INPUT MATERIAL: Begin
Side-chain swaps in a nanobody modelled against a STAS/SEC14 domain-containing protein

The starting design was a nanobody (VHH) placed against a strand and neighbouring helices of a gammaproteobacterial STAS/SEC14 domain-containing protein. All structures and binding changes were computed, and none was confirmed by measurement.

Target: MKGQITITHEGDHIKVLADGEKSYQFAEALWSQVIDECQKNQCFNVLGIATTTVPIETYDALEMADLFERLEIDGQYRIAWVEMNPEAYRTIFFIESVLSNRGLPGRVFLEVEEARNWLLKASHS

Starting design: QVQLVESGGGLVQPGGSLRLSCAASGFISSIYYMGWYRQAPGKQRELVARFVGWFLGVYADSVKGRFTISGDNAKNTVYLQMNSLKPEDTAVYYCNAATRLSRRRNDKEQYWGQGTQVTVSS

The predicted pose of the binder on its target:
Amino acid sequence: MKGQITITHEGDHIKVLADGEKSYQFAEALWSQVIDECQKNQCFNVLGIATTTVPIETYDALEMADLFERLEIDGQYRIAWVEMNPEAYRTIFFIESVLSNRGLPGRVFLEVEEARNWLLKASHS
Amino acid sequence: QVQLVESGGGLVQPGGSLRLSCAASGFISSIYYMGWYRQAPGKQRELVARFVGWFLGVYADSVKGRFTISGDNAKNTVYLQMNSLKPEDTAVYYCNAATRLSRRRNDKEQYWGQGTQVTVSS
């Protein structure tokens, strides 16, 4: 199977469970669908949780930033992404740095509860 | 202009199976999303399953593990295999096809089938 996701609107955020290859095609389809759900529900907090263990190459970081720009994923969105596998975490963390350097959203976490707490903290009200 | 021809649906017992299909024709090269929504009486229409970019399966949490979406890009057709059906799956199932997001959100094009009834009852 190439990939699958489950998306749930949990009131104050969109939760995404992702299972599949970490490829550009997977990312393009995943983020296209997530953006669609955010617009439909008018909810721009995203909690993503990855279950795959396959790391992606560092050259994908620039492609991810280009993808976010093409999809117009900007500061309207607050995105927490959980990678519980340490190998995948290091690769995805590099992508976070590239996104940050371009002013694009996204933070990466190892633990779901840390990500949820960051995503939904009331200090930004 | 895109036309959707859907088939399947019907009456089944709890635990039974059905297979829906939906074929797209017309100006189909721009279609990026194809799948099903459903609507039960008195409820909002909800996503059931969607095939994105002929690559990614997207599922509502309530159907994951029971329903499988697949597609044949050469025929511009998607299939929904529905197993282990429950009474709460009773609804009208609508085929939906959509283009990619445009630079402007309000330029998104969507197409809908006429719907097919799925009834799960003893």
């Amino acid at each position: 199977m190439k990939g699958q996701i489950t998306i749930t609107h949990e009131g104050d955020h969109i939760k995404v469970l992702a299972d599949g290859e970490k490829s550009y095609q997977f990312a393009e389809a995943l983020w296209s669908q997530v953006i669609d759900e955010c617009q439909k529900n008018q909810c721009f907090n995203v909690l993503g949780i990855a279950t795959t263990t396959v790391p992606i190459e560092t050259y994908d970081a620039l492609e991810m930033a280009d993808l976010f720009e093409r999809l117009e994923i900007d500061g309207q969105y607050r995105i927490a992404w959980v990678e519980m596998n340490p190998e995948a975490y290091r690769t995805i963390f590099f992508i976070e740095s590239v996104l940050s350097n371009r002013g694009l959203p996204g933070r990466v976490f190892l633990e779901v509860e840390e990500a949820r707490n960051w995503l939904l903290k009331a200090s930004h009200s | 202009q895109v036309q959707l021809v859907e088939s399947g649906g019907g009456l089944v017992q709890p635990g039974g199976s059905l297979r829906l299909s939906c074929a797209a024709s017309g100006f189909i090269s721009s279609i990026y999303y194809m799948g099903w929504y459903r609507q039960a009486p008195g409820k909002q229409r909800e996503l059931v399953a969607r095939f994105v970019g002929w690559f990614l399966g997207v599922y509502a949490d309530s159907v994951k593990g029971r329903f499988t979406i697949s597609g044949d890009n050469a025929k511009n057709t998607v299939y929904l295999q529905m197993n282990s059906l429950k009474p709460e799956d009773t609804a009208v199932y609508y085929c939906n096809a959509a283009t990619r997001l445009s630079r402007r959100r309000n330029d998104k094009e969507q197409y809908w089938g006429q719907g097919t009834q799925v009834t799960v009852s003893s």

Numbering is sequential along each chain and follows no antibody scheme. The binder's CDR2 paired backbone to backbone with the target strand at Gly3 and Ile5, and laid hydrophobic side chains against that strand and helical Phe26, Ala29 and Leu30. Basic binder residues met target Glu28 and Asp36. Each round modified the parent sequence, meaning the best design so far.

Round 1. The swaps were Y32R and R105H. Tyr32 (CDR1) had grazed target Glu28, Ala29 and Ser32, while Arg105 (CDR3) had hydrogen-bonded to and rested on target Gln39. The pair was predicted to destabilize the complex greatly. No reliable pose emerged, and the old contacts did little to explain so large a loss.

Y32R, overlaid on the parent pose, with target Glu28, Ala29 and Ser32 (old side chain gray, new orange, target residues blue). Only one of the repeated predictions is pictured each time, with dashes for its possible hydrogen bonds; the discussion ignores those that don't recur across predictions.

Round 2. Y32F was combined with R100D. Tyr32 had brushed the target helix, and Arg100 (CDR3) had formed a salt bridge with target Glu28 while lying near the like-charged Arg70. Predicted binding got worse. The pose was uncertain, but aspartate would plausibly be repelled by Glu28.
INPUT MATERIAL: End
Please reproduce the entire listing, exactly as shown.

Side-chain swaps in a nanobody modelled against a STAS/SEC14 domain-containing protein

The starting design was a nanobody (VHH) placed against a strand and neighbouring helices of a gammaproteobacterial STAS/SEC14 domain-containing protein. All structures and binding changes were computed, and none was confirmed by measurement.

Target: MKGQITITHEGDHIKVLADGEKSYQFAEALWSQVIDECQKNQCFNVLGIATTTVPIETYDALEMADLFERLEIDGQYRIAWVEMNPEAYRTIFFIESVLSNRGLPGRVFLEVEEARNWLLKASHS

Starting design: QVQLVESGGGLVQPGGSLRLSCAASGFISSIYYMGWYRQAPGKQRELVARFVGWFLGVYADSVKGRFTISGDNAKNTVYLQMNSLKPEDTAVYYCNAATRLSRRRNDKEQYWGQGTQVTVSS

The predicted pose of the binder on its target:
Amino acid sequence: MKGQITITHEGDHIKVLADGEKSYQFAEALWSQVIDECQKNQCFNVLGIATTTVPIETYDALEMADLFERLEIDGQYRIAWVEMNPEAYRTIFFIESVLSNRGLPGRVFLEVEEARNWLLKASHS
Amino acid sequence: QVQLVESGGGLVQPGGSLRLSCAASGFISSIYYMGWYRQAPGKQRELVARFVGWFLGVYADSVKGRFTISGDNAKNTVYLQMNSLKPEDTAVYYCNAATRLSRRRNDKEQYWGQGTQVTVSS
């Protein structure tokens, strides 16, 4: 199977469970669908949780930033992404740095509860 | 202009199976999303399953593990295999096809089938 996701609107955020290859095609389809759900529900907090263990190459970081720009994923969105596998975490963390350097959203976490707490903290009200 | 021809649906017992299909024709090269929504009486229409970019399966949490979406890009057709059906799956199932997001959100094009009834009852 190439990939699958489950998306749930949990009131104050969109939760995404992702299972599949970490490829550009997977990312393009995943983020296209997530953006669609955010617009439909008018909810721009995203909690993503990855279950795959396959790391992606560092050259994908620039492609991810280009993808976010093409999809117009900007500061309207607050995105927490959980990678519980340490190998995948290091690769995805590099992508976070590239996104940050371009002013694009996204933070990466190892633990779901840390990500949820960051995503939904009331200090930004 | 895109036309959707859907088939399947019907009456089944709890635990039974059905297979829906939906074929797209017309100006189909721009279609990026194809799948099903459903609507039960008195409820909002909800996503059931969607095939994105002929690559990614997207599922509502309530159907994951029971329903499988697949597609044949050469025929511009998607299939929904529905197993282990429950009474709460009773609804009208609508085929939906959509283009990619445009630079402007309000330029998104969507197409809908006429719907097919799925009834799960003893």
């Amino acid at each position: 199977m190439k990939g699958q996701i489950t998306i749930t609107h949990e009131g104050d955020h969109i939760k995404v469970l992702a299972d599949g290859e970490k490829s550009y095609q997977f990312a393009e389809a995943l983020w296209s669908q997530v953006i669609d759900e955010c617009q439909k529900n008018q909810c721009f907090n995203v909690l993503g949780i990855a279950t795959t263990t396959v790391p992606i190459e560092t050259y994908d970081a620039l492609e991810m930033a280009d993808l976010f720009e093409r999809l117009e994923i900007d500061g309207q969105y607050r995105i927490a992404w959980v990678e519980m596998n340490p190998e995948a975490y290091r690769t995805i963390f590099f992508i976070e740095s590239v996104l940050s350097n371009r002013g694009l959203p996204g933070r990466v976490f190892l633990e779901v509860e840390e990500a949820r707490n960051w995503l939904l903290k009331a200090s930004h009200s | 202009q895109v036309q959707l021809v859907e088939s399947g649906g019907g009456l089944v017992q709890p635990g039974g199976s059905l297979r829906l299909s939906c074929a797209a024709s017309g100006f189909i090269s721009s279609i990026y999303y194809m799948g099903w929504y459903r609507q039960a009486p008195g409820k909002q229409r909800e996503l059931v399953a969607r095939f994105v970019g002929w690559f990614l399966g997207v599922y509502a949490d309530s159907v994951k593990g029971r329903f499988t979406i697949s597609g044949d890009n050469a025929k511009n057709t998607v299939y929904l295999q529905m197993n282990s059906l429950k009474p709460e799956d009773t609804a009208v199932y609508y085929c939906n096809a959509a283009t990619r997001l445009s630079r402007r959100r309000n330029d998104k094009e969507q197409y809908w089938g006429q719907g097919t009834q799925v009834t799960v009852s003893s």

Numbering is sequential along each chain and follows no antibody scheme. The binder's CDR2 paired backbone to backbone with the target strand at Gly3 and Ile5, and laid hydrophobic side chains against that strand and helical Phe26, Ala29 and Leu30. Basic binder residues met target Glu28 and Asp36. Each round modified the parent sequence, meaning the best design so far.

Round 1. The swaps were Y32R and R105H. Tyr32 (CDR1) had grazed target Glu28, Ala29 and Ser32, while Arg105 (CDR3) had hydrogen-bonded to and rested on target Gln39. The pair was predicted to destabilize the complex greatly. No reliable pose emerged, and the old contacts did little to explain so large a loss.

Y32R, overlaid on the parent pose, with target Glu28, Ala29 and Ser32 (old side chain gray, new orange, target residues blue). Only one of the repeated predictions is pictured each time, with dashes for its possible hydrogen bonds; the discussion ignores those that don't recur across predictions.

Round 2. Y32F was combined with R100D. Tyr32 had brushed the target helix, and Arg100 (CDR3) had formed a salt bridge with target Glu28 while lying near the like-charged Arg70. Predicted binding got worse. The pose was uncertain, but aspartate would plausibly be repelled by Glu28.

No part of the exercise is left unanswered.